Complicating matters further, according to a Gartner survey, nearly seven in ten financial planning and analysis (FP&A) leaders say the volume of nonstandard, manual processes is a top problem for 2020. Fortunately, there are FP&A tools that allow you to customize reports and track data pulled from other business systems, such as your general ledger (GL), customer relationship management (CRM), or enterprise resource planning (ERP) system. By pulling up-to-date data directly into your plan, you’ll be in a position to detect problems early and report them to management and the board.

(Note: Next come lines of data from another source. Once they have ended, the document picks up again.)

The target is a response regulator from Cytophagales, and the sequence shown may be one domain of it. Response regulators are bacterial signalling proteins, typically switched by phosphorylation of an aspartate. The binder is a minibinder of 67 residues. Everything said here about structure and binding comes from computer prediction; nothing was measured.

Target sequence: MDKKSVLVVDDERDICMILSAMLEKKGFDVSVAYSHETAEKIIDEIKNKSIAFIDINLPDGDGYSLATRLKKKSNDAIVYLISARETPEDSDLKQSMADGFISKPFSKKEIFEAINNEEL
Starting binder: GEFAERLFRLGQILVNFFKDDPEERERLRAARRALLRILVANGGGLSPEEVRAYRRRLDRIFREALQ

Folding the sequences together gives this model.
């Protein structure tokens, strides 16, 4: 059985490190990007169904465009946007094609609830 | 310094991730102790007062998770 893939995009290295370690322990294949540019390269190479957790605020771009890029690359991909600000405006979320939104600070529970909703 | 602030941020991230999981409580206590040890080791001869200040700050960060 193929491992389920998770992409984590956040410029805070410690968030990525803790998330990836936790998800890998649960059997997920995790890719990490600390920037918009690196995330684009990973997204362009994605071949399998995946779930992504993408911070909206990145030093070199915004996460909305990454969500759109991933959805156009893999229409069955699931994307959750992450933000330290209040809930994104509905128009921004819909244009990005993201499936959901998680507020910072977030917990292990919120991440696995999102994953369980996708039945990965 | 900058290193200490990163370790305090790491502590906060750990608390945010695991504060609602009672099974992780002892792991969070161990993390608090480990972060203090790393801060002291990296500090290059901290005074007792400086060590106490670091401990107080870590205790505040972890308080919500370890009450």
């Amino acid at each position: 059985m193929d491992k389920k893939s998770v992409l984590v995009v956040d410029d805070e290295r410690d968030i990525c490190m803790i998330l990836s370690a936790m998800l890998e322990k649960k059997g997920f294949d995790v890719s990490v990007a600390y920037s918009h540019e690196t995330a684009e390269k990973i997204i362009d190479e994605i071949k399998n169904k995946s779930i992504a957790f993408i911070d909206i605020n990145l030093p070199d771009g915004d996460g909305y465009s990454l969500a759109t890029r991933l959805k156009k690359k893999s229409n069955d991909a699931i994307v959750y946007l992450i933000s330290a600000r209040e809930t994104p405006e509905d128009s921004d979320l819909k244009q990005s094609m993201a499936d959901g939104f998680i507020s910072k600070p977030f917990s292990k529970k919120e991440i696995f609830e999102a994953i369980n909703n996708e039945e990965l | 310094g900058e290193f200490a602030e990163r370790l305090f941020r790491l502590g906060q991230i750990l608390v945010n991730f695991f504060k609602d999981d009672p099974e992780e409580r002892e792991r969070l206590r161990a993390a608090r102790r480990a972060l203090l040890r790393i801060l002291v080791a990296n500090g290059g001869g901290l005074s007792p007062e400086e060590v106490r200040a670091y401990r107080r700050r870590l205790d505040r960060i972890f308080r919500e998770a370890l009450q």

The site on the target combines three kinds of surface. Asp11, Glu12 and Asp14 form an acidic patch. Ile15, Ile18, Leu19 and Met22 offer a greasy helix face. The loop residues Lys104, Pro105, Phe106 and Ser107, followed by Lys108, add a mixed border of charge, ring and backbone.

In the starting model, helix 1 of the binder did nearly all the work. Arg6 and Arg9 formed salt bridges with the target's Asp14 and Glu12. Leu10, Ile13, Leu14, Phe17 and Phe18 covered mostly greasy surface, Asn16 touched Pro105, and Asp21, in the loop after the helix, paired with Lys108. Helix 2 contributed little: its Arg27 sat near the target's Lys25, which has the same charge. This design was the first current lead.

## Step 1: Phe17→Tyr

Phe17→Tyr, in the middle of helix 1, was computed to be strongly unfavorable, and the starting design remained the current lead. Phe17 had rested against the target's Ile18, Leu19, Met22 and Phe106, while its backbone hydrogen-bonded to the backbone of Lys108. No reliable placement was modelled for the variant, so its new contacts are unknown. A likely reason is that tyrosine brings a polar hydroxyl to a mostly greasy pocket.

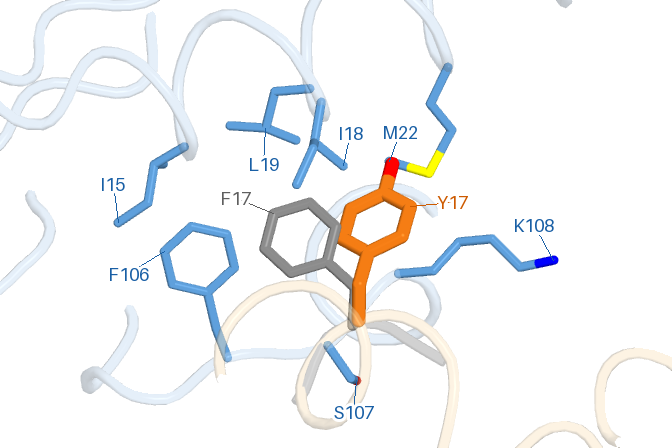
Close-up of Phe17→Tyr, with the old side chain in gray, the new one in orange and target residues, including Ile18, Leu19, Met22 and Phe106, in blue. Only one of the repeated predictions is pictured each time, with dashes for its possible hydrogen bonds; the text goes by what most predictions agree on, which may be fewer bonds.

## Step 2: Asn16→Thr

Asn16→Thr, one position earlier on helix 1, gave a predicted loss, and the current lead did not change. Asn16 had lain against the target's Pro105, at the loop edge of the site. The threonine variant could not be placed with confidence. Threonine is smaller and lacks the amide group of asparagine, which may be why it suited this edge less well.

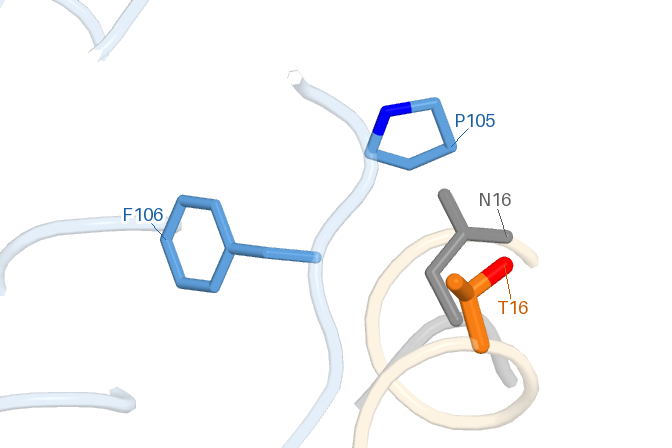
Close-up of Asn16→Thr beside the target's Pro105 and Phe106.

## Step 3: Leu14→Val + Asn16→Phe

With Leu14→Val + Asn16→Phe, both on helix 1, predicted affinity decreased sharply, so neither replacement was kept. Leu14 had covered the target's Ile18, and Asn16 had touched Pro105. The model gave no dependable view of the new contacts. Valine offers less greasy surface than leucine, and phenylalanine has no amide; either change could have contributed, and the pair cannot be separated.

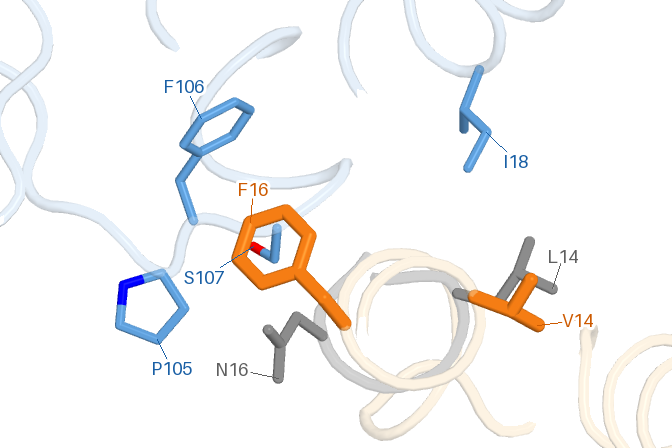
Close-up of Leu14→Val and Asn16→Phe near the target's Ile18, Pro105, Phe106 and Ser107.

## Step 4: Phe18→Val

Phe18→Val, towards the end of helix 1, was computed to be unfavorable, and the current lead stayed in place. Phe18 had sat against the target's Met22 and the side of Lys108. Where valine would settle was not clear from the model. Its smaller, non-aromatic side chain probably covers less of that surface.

Focus on automation and efficiency
The 2019 CFO sentiment study makes clear that operational excellence is the top mandate for CFOs in the coming decade. Are your manufacturing facilities operating at maximum potential? Are there inefficiencies in your supply chain, and if so, what’s the best way to reduce them? Which market sectors should sales focus on to enhance profits and long-term viability?
According to a Gartner survey of FP&A priorities in 2020, 74% of CFOs say that they have insufficient forward-looking information in their management reports, and another 52% view annual budgets as disconnected from long-term plans. Clearly, operational excellence isn’t achievable until these gaps are bridged.
How to bridge them? In general, business intelligence tools are becoming more widespread and sophisticated. These tools act as data warehouses, pulling in data from various systems, including CRM, payroll, ERP and GL. All data is normalized so it can be layered, offering nuanced views of your business and all of its moving parts. These tools are also fully automated, eliminating the time-consuming and error-prone process of entering data.
For instance, let’s say you enter data on the cost and terms for a new office your company has rented. These tools can input that expense according to your company’s unique business structure (e.g., allocate that expense to the appropriate division), and automatically update all outputs, such as your P&L, balance sheet and cash flow statement.
Measure, revise and measure again
Be prepared to revise your plan with each new set of results that come in, and plan on asking many what-ifs and doing scenario planning exercises. My best advice: ditch the spreadsheet and adopt a tool that will automate your most critical workflows and what-if testing.
This change will allow you to test multiple scenarios and plan for each outcome. For instance, your business plan might call for hiring ten new sales reps, which the board hopes will increase revenue by, say, 20%. What is the impact of missing those hiring plans? Knowing how this will affect your financial statements ahead of time will allow the executive team to respond as quickly as possible. As a CFO once said to me, his monthly forecasting exercises offers him 12 chances to perfect his plan.